Психоаналитическая теория, положившая начало современному представлению о психотерапии, практически целиком основана на феноменах Я-Оно и, в наибольшей степени, на идее конфликта социума и индивидуума. К сожалению, гештальт-терапия не вполне преодолела эти основания. Я говорю не только о философе-анархисте Поле Гудмане, увлеченном идеей освобождения (liberation) личности от нивелирующего влияния социума, но и о знакомом с идеями Бубера основателе гештальт-терапии Фридрихе Перлзе, не избежавшем на склоне лет идеи гештальт-кибуц – особой терапевтической среды, в которой бытро будет формироваться «человек гештальтистского завтра». И не спасло их представление о едином взаимосвязанном поле организм/среда, не дополненное идеей
отношений между человеком и миром.
Не в самой ли нашей теории присутствуют зерна (или отсутствует противоядие) примитивного понимания гештальт-терапии как опоры на чувства вместо опоры на мысли или вульгарно-примитивного понимания психотерапии как «движения за освобождение от интроектов»?
Мартин Бубер писал, что человек, целиком погруженный в Я-Оно, «подчиняясь основному слову разделения, которое создает дистанцию между Я и Оно, делит свою жизнь среди людей … на две аккуратно очерченные сферы: социальные институты и чувства, сферу Оно и сферу Я.
Институты – это то, что «вовне»: там человек преследует всевозможные цели, работает, совершает сделки, оказывает влияние, становится предпринимателем и конкурирует с другими, организует, хозяйствует, служит, проповедует. Это до некоторой степени упорядоченная и более-менее согласованная структура, где дела идут своим ходом благодаря разносторонним усилиям человеческих мускулов и мозга.

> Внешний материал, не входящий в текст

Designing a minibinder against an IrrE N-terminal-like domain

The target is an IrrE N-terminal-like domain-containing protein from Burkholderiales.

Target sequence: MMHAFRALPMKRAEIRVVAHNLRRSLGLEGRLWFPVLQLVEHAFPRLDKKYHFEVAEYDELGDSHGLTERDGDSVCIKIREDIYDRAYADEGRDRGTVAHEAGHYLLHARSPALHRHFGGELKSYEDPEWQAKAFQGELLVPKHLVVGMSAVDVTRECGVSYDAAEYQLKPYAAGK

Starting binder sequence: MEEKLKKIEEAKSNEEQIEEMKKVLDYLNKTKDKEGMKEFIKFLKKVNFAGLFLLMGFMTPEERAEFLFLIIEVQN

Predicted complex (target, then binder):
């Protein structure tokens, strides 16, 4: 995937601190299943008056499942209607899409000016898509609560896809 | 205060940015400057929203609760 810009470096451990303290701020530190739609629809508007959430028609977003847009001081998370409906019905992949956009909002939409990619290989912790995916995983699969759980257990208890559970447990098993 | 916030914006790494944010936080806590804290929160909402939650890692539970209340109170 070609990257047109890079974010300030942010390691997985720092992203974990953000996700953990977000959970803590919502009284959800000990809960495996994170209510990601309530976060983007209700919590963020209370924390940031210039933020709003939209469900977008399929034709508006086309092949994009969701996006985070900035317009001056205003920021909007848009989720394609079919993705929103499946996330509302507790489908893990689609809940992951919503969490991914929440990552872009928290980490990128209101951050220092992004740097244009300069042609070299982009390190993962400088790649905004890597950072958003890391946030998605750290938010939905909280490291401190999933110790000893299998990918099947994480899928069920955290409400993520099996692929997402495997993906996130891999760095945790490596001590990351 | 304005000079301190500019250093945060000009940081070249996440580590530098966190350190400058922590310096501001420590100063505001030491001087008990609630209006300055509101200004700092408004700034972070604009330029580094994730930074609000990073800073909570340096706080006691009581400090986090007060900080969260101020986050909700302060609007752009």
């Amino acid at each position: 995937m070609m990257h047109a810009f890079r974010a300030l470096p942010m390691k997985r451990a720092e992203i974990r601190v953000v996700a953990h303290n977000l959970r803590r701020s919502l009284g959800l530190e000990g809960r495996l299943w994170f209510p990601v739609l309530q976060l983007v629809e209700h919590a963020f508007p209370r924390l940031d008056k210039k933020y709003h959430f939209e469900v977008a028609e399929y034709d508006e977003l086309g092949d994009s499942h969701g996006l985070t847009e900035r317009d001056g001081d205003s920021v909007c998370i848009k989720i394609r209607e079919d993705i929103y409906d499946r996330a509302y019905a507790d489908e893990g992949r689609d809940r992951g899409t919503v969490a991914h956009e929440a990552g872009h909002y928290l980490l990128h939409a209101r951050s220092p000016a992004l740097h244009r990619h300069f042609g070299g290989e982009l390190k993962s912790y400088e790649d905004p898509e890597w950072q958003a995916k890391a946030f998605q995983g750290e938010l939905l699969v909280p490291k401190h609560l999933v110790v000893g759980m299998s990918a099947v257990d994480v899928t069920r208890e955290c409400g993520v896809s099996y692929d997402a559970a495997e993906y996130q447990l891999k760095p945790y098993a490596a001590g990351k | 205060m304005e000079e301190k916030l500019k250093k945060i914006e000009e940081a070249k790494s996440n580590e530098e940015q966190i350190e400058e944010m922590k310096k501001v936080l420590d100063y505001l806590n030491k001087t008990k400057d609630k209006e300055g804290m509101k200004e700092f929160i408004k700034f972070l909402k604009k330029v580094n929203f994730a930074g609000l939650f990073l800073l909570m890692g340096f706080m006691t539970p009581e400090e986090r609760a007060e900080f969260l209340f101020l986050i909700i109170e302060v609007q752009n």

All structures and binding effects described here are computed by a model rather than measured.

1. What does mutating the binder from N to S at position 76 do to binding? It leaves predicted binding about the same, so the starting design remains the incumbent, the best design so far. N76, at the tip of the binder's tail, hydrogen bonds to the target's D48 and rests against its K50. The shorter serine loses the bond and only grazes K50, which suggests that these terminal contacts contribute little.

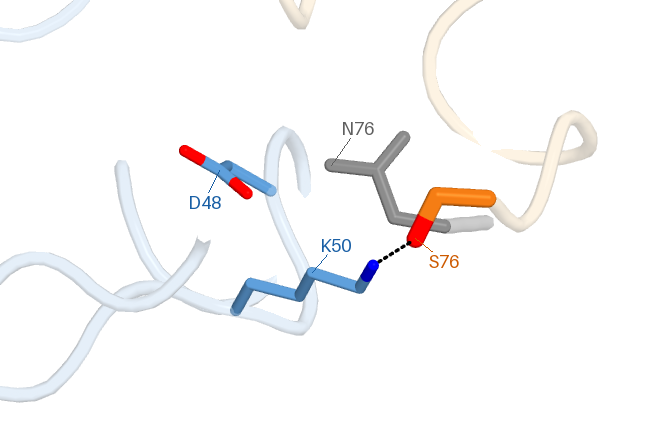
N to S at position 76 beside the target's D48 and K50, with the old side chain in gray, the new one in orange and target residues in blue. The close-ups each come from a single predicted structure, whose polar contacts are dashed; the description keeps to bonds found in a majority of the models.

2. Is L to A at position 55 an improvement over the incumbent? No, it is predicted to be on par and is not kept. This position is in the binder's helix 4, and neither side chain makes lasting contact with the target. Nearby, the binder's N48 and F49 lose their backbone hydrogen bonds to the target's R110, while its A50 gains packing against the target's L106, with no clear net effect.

Чувства – это то, что «внутри»: здесь человек живет и отдыхает от своей деятельности в институтах. Здесь заинтересованному взгляду предстанет целый спектр эмоций; человек потакает своим симпатиям и антипатиям, предается удовольствиям, а также страданиям, стараясь в последнем не заходить чересчур далеко. Здесь он у себя дома и может расслабиться в кресле-качалке.

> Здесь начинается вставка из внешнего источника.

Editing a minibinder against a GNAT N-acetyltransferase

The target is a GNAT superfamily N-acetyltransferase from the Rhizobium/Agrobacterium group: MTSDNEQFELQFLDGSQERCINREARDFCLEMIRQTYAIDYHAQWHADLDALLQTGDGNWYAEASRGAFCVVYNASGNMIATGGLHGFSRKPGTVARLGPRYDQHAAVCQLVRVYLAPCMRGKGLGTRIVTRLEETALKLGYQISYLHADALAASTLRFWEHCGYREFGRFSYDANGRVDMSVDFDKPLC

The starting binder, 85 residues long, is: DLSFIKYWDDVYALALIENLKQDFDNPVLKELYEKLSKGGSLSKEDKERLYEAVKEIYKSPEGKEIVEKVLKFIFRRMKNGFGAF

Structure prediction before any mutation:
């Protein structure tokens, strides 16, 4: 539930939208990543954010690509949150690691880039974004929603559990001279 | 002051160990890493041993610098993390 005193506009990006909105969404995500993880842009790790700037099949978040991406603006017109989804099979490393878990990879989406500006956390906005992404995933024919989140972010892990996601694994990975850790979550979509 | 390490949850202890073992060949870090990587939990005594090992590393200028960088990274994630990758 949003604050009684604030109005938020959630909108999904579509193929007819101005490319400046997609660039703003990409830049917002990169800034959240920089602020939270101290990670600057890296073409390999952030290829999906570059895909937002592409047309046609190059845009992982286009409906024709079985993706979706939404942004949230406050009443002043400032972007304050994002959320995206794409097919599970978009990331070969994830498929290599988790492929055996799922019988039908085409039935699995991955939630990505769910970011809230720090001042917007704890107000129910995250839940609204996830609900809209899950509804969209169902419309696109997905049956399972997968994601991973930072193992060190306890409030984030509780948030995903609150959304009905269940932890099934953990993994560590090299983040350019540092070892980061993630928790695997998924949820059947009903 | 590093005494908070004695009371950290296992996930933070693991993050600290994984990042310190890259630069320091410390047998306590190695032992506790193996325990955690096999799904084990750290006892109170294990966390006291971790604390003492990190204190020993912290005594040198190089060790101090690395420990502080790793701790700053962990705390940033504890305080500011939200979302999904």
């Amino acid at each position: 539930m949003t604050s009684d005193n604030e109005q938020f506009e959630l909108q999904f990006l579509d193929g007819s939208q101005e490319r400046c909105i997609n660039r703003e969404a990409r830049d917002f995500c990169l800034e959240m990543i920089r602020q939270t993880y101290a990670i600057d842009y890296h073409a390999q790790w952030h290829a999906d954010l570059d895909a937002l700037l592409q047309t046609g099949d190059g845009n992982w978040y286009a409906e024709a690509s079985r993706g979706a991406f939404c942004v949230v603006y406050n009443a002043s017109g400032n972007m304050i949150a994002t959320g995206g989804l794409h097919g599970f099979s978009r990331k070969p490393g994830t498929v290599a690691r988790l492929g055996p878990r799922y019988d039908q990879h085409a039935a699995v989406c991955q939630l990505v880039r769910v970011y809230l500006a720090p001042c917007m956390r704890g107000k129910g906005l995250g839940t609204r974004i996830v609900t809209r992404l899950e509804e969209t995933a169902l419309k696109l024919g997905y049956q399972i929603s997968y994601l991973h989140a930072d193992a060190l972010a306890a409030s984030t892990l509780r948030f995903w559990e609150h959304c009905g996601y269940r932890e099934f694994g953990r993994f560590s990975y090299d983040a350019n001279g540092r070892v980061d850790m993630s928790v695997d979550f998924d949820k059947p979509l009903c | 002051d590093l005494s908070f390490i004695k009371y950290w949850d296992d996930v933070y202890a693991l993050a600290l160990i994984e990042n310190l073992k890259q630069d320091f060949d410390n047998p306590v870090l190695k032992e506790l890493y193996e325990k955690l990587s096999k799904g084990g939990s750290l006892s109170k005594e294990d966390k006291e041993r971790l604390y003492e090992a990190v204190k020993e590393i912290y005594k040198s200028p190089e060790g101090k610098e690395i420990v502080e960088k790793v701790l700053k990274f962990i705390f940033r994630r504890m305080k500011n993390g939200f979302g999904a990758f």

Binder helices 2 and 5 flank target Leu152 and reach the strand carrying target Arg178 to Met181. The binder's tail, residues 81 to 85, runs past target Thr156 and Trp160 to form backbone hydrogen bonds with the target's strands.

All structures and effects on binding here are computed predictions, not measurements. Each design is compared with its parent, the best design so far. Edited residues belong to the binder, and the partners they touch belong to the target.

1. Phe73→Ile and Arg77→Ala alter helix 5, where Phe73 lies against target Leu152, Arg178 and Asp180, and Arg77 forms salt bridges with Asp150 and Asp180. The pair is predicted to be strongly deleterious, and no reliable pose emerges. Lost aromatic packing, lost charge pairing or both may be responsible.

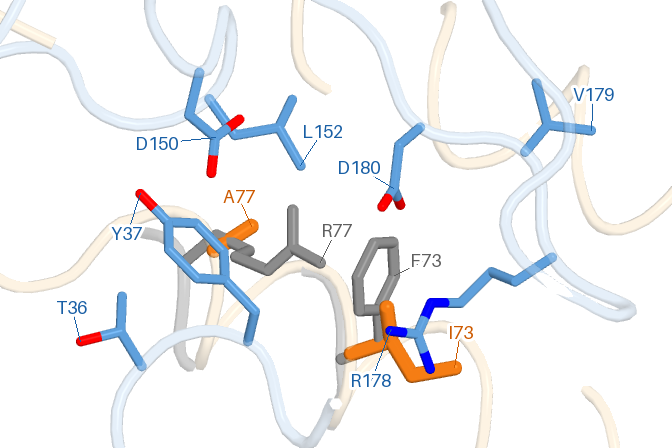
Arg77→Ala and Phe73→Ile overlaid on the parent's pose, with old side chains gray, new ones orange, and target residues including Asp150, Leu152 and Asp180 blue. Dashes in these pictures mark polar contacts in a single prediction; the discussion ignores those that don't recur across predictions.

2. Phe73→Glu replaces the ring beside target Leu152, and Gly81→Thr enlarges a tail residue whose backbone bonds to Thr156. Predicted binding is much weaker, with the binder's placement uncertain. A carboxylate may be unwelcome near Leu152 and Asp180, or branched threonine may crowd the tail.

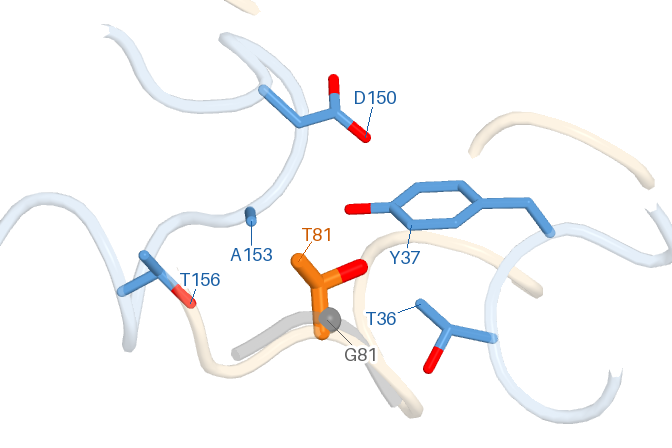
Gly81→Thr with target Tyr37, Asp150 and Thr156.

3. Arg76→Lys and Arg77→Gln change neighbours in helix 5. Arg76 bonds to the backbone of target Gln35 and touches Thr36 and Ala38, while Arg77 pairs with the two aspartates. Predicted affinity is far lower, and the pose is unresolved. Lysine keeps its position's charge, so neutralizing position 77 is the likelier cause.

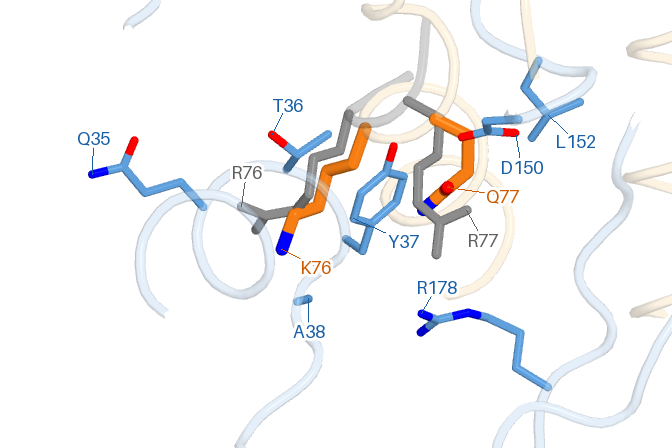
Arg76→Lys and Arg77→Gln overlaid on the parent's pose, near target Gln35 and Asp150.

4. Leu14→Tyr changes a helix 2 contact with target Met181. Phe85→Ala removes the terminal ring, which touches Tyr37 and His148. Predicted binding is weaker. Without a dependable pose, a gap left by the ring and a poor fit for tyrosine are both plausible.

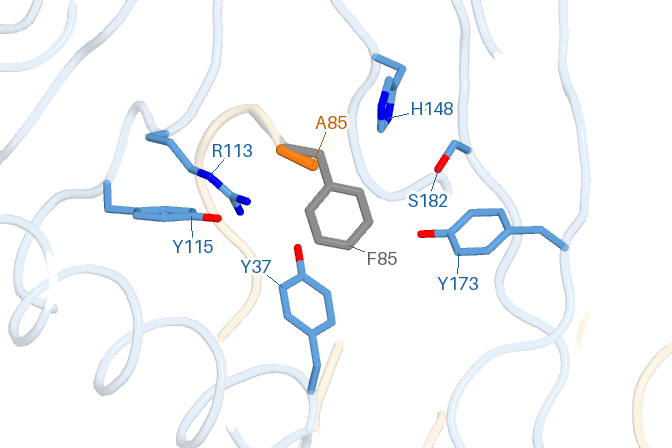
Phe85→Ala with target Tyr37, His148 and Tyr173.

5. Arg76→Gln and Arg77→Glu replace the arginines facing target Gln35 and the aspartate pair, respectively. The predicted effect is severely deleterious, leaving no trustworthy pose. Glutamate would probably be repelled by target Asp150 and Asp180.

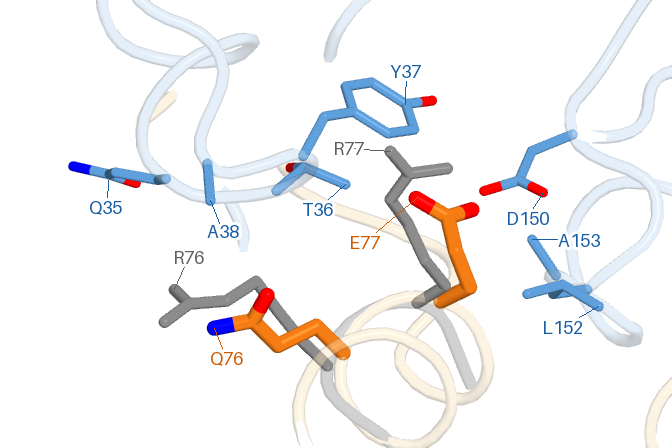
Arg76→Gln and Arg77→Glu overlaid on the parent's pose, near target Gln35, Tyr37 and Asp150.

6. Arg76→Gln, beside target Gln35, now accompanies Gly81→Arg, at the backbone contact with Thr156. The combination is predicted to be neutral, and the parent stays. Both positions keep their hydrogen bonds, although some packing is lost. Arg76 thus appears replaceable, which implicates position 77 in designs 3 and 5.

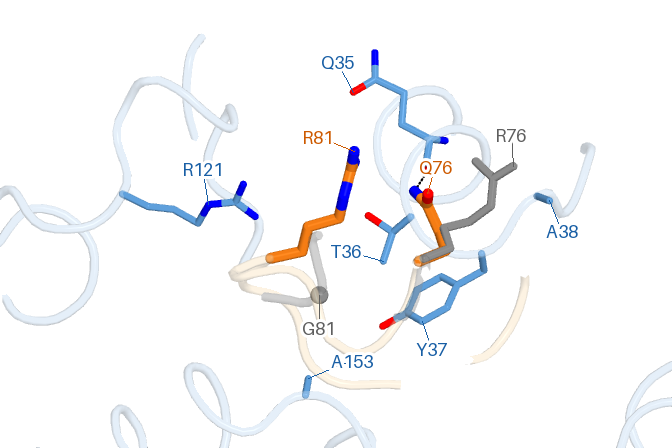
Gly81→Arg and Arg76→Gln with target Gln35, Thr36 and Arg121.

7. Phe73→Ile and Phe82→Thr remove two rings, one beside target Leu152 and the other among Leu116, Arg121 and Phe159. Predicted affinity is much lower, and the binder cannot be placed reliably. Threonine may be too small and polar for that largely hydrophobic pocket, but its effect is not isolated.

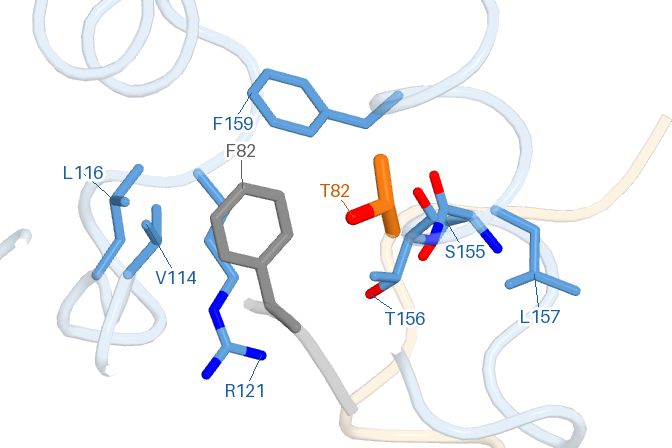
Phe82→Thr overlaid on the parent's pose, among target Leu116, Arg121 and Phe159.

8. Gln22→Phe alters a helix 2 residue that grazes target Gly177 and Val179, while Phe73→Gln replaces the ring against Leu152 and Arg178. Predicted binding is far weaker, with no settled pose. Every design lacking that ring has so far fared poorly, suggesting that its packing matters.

Институты – это сложный форум, чувства же – своеобразный будуар, где никогда нет недостатка в развлечениях» (там же, с.53-54).
Но «институты не образуют общественную жизнь, чувства – личную. (…) Лишь немногие поняли, что чувства не образуют личную жизнь, хотя, казалось бы, именно в них должно обитать самое личное. И если уж кто умеет, как современный человек, заниматься лишь собственными чувствами, то даже отчаяние по поводу их неподлинности не вразумит его, ибо отчаяние – тоже чувство, и чувство весьма интересное. (…)
Живое взаимное отношение включает чувства, но не порождается чувствами (с.55).
И еще: «Институт брака никогда не обновить на каких-либо иных началах, минуя извечную основу истинного брака, ядро которого в том, что двое людей открывают друг другу Ты. Ты, которое не есть Я ни одного из них, строит из этого брак. Это метафизический и метапсихический факт любви, и чувства лишь сопровождают его» (с.55). Как Вы думаете, ведь это – не бесспорное утверждение?
В заключение этой части статьи я хотел бы повторить, что диалогическая настроенность – не набор техник и не набор свойств или установок. Это такое мировосприятие, при котором человек ощущает себя находящимся в постоянном диалоге с миром. Я задаю вопросы миру, и мир задает вопросы мне. И моя жизнь это ответы на призывы бытия и на те вопросы, которые разворачиваются предо мной. Еще раз: ответ это не словесная формула, а моя актуальная жизнедеятельность.